Stored data: Begin

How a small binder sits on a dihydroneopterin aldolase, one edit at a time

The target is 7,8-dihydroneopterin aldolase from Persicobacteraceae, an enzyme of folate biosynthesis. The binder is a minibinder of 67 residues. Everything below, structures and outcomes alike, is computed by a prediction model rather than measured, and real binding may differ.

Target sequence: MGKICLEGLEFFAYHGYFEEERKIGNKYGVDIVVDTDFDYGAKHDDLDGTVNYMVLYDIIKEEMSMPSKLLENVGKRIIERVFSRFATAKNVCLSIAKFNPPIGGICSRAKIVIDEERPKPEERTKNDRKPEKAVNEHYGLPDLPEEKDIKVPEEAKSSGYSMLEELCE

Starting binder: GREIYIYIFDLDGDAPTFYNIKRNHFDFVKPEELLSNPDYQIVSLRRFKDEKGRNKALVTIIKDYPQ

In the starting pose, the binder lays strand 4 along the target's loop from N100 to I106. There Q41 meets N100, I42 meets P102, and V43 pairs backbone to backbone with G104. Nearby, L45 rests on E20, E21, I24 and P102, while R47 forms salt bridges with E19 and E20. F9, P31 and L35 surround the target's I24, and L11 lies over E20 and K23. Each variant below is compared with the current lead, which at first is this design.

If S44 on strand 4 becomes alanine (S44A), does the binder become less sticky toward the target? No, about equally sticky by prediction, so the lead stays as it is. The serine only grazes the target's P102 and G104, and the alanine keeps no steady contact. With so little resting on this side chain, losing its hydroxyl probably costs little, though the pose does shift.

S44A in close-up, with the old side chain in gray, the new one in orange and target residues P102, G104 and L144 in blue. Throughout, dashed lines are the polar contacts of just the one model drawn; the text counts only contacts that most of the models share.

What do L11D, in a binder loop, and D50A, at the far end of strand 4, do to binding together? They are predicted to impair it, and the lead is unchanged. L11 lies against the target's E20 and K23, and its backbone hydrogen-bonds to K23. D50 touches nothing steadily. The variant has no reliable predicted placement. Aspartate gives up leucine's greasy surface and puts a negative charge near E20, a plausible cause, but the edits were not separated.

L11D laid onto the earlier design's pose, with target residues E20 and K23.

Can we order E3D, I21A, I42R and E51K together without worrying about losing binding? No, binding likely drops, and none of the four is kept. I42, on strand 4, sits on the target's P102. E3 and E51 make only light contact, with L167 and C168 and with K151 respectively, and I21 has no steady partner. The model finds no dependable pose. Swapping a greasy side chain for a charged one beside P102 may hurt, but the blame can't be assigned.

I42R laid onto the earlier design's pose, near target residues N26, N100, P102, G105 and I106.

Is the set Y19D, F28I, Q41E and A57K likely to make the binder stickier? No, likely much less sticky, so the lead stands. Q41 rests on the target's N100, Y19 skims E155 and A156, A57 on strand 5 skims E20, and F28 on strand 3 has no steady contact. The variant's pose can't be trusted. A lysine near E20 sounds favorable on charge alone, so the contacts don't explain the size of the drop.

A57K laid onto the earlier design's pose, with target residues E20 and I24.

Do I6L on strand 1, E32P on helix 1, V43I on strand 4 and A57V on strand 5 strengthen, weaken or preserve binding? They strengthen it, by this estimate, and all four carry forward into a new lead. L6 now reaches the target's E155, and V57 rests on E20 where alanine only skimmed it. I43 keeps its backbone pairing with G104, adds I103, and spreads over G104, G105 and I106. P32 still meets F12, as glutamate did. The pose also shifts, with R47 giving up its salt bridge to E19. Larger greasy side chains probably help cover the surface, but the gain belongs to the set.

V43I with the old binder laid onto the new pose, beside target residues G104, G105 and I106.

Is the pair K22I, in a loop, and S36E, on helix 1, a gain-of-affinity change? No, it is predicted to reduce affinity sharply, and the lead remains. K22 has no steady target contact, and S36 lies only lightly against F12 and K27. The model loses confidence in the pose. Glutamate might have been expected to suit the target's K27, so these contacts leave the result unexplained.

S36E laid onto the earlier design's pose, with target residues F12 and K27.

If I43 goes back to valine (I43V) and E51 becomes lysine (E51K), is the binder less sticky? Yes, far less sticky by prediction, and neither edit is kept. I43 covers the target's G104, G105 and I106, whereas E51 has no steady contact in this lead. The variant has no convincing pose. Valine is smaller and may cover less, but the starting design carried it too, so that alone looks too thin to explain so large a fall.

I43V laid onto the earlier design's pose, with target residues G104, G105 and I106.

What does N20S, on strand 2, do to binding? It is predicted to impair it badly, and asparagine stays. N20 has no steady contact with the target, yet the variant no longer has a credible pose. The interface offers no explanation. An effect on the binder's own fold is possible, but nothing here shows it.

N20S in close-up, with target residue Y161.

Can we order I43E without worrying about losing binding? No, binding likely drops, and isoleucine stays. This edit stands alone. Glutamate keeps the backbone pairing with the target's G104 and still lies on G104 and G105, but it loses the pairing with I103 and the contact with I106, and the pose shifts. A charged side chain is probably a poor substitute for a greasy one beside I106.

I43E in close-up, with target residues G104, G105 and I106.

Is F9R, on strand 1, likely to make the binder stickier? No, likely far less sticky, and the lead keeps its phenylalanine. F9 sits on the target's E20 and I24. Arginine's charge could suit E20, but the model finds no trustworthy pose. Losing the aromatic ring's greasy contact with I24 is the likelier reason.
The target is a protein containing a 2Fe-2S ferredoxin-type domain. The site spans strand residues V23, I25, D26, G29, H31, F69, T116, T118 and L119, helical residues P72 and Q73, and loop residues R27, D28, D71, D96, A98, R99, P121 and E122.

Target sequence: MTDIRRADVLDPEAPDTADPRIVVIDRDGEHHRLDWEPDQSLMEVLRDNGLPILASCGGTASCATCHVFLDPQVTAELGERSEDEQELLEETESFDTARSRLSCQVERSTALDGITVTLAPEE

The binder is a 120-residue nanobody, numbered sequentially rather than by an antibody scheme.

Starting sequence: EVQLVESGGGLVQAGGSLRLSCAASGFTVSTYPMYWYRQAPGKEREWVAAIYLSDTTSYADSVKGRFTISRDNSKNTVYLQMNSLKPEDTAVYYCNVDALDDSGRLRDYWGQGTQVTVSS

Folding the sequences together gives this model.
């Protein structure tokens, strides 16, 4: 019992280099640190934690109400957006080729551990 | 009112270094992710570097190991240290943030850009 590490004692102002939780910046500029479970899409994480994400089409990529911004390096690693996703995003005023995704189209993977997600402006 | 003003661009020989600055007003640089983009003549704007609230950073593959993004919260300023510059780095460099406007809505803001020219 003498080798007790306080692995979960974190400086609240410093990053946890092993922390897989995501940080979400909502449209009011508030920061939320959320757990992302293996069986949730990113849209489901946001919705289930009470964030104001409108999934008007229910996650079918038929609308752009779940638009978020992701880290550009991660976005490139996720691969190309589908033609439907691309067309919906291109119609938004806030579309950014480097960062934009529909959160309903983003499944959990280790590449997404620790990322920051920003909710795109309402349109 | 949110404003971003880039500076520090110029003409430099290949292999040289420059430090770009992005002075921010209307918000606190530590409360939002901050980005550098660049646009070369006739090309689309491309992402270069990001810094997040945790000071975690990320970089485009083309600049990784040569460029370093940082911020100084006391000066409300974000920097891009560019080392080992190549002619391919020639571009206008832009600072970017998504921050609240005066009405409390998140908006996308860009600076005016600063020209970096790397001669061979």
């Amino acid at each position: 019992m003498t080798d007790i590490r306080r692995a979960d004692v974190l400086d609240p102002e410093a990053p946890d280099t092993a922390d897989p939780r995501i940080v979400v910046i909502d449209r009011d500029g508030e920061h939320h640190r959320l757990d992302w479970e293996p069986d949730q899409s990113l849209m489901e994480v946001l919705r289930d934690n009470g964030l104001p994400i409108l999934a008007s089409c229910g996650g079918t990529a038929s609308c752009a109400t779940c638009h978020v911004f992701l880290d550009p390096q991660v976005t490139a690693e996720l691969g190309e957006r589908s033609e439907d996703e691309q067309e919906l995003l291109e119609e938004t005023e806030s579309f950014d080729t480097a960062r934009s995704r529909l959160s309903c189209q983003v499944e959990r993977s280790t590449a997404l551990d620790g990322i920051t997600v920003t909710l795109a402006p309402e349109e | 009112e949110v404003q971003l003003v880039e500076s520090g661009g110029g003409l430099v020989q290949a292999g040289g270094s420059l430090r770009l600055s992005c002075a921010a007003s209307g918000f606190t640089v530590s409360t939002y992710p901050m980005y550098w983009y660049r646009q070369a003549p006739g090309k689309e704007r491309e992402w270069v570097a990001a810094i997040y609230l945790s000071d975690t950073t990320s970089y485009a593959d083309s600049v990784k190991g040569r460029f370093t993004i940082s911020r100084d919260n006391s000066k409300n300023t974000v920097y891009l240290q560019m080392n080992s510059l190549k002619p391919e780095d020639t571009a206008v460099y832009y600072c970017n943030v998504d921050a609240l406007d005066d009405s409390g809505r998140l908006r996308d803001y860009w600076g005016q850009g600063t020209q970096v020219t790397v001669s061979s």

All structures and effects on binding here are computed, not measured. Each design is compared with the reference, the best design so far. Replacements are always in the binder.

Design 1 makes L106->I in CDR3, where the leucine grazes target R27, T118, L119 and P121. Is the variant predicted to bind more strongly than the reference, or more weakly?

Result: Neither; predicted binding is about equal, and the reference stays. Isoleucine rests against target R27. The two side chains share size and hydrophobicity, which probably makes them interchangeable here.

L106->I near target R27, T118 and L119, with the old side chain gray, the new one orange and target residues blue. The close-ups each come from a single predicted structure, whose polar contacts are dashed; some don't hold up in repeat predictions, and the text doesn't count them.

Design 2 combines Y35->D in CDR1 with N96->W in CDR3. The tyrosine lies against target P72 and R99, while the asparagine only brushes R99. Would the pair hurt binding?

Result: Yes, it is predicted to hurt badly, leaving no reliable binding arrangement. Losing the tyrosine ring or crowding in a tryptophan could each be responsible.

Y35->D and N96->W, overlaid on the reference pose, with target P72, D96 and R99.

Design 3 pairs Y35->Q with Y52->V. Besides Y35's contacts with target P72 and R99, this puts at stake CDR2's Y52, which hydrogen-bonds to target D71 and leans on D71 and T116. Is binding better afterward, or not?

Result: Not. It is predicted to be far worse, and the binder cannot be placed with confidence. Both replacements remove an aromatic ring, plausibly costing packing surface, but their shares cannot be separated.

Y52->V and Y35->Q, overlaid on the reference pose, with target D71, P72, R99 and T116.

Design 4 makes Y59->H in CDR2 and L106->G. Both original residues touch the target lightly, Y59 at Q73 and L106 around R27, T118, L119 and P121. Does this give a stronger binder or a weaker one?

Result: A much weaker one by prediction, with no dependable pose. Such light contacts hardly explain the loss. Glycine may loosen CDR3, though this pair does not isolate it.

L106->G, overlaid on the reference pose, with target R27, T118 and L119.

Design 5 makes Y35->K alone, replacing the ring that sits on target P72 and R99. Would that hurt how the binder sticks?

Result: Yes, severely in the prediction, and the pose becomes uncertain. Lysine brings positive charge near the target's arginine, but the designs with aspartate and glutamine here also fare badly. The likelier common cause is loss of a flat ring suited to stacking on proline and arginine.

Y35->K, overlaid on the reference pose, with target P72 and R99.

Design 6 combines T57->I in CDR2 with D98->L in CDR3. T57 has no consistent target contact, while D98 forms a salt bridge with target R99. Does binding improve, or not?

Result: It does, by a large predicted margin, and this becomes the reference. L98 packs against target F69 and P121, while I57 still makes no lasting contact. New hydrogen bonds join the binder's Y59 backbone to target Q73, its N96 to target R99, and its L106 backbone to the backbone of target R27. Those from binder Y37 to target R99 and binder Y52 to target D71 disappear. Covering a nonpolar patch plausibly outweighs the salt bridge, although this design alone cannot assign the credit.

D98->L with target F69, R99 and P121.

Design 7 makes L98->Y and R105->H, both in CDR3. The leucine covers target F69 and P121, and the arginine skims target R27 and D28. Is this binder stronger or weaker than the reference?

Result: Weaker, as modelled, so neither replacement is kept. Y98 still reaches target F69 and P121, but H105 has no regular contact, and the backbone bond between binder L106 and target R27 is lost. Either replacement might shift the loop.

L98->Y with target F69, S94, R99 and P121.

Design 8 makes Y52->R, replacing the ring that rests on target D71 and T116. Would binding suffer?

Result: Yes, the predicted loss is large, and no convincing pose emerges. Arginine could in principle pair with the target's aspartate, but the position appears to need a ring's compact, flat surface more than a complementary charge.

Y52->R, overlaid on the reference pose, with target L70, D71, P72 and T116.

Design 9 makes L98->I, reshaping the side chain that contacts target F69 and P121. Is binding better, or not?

Stored data: End

▶ Exercise details
The lines above from the one with "I43E in close-up, with" through the one with "Folding the sequences" are to be duplicated exactly, ends included, with nothing added.

▶ Solution for this exercise
I43E in close-up, with target residues G104, G105 and I106.

Is F9R, on strand 1, likely to make the binder stickier? No, likely far less sticky, and the lead keeps its phenylalanine. F9 sits on the target's E20 and I24. Arginine's charge could suit E20, but the model finds no trustworthy pose. Losing the aromatic ring's greasy contact with I24 is the likelier reason.
The target is a protein containing a 2Fe-2S ferredoxin-type domain. The site spans strand residues V23, I25, D26, G29, H31, F69, T116, T118 and L119, helical residues P72 and Q73, and loop residues R27, D28, D71, D96, A98, R99, P121 and E122.

Target sequence: MTDIRRADVLDPEAPDTADPRIVVIDRDGEHHRLDWEPDQSLMEVLRDNGLPILASCGGTASCATCHVFLDPQVTAELGERSEDEQELLEETESFDTARSRLSCQVERSTALDGITVTLAPEE

The binder is a 120-residue nanobody, numbered sequentially rather than by an antibody scheme.

Starting sequence: EVQLVESGGGLVQAGGSLRLSCAASGFTVSTYPMYWYRQAPGKEREWVAAIYLSDTTSYADSVKGRFTISRDNSKNTVYLQMNSLKPEDTAVYYCNVDALDDSGRLRDYWGQGTQVTVSS

Folding the sequences together gives this model.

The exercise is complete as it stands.